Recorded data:
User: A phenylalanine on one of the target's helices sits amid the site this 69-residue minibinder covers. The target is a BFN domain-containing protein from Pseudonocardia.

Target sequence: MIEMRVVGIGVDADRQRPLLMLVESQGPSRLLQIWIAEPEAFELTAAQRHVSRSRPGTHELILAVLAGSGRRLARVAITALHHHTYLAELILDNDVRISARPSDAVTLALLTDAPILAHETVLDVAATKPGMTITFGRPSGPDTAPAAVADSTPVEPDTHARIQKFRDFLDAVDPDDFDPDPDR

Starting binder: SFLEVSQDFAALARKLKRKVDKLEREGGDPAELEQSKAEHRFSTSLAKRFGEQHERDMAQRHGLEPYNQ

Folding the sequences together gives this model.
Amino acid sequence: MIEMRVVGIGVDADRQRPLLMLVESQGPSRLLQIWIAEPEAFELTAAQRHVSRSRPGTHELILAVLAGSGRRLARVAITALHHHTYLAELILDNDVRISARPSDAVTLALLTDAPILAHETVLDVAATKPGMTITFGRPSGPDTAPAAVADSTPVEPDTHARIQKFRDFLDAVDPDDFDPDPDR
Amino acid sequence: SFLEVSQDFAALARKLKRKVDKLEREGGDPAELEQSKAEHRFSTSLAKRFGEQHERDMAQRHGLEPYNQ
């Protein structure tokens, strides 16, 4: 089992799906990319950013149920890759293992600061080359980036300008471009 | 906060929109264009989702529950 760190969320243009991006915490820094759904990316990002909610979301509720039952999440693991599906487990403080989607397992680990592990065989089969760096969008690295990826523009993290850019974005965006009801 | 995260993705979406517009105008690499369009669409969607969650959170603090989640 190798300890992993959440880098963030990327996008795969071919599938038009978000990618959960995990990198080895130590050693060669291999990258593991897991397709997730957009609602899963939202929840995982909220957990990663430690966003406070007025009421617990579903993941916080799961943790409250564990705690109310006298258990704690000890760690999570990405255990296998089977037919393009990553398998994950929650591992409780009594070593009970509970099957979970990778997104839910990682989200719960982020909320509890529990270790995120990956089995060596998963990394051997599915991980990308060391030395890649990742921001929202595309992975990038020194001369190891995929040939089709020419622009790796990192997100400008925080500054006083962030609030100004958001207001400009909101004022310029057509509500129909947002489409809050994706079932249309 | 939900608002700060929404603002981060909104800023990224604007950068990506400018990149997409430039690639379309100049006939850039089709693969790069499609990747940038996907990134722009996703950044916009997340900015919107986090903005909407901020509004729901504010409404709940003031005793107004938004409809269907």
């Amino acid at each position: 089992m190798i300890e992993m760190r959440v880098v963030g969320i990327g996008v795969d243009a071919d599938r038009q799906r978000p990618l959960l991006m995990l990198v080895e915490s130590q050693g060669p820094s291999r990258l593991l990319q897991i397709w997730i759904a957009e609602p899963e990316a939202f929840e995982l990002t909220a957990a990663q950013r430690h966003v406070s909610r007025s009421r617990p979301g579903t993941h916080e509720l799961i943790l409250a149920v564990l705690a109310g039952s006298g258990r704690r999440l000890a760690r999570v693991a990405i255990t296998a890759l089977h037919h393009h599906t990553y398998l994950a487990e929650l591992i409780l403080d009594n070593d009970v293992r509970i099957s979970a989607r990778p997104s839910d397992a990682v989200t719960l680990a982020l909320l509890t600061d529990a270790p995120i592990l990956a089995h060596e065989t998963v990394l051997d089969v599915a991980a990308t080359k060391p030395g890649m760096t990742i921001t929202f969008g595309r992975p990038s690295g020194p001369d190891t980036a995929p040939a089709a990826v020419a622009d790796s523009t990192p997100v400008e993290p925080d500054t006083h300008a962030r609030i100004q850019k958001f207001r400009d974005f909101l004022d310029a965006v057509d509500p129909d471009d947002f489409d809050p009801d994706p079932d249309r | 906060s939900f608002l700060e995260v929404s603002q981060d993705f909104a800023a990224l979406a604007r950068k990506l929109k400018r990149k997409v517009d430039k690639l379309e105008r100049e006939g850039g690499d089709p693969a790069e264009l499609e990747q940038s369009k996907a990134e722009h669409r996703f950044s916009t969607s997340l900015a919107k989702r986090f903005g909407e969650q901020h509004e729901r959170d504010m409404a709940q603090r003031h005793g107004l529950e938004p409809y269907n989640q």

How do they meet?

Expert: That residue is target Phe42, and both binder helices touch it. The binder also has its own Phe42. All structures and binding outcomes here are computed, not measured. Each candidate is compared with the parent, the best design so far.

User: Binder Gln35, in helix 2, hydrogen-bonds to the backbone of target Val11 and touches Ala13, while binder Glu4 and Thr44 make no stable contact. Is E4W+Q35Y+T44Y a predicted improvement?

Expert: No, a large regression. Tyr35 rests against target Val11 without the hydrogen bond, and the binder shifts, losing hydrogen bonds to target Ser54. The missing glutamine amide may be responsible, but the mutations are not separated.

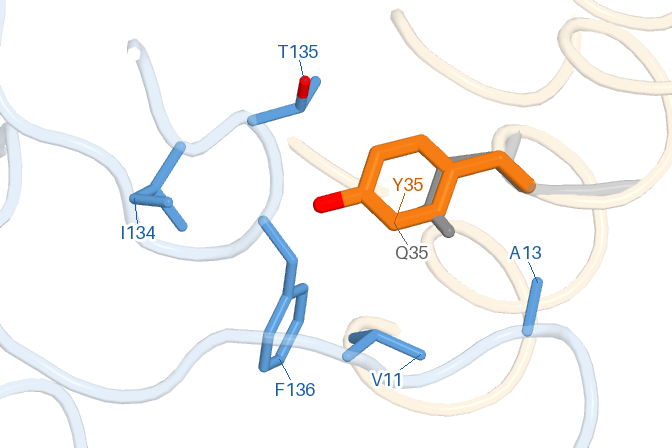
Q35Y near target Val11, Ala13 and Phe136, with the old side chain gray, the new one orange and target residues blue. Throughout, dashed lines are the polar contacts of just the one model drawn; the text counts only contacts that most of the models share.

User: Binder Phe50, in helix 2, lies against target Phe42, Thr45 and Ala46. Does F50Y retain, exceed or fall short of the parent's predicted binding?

### WHAT TO DO
Spot the lines above that mention "helix" and copy them.

### SOLUTION FOR THIS TASK
User: Binder Gln35, in helix 2, hydrogen-bonds to the backbone of target Val11 and touches Ala13, while binder Glu4 and Thr44 make no stable contact. Is E4W+Q35Y+T44Y a predicted improvement?
User: Binder Phe50, in helix 2, lies against target Phe42, Thr45 and Ala46. Does F50Y retain, exceed or fall short of the parent's predicted binding?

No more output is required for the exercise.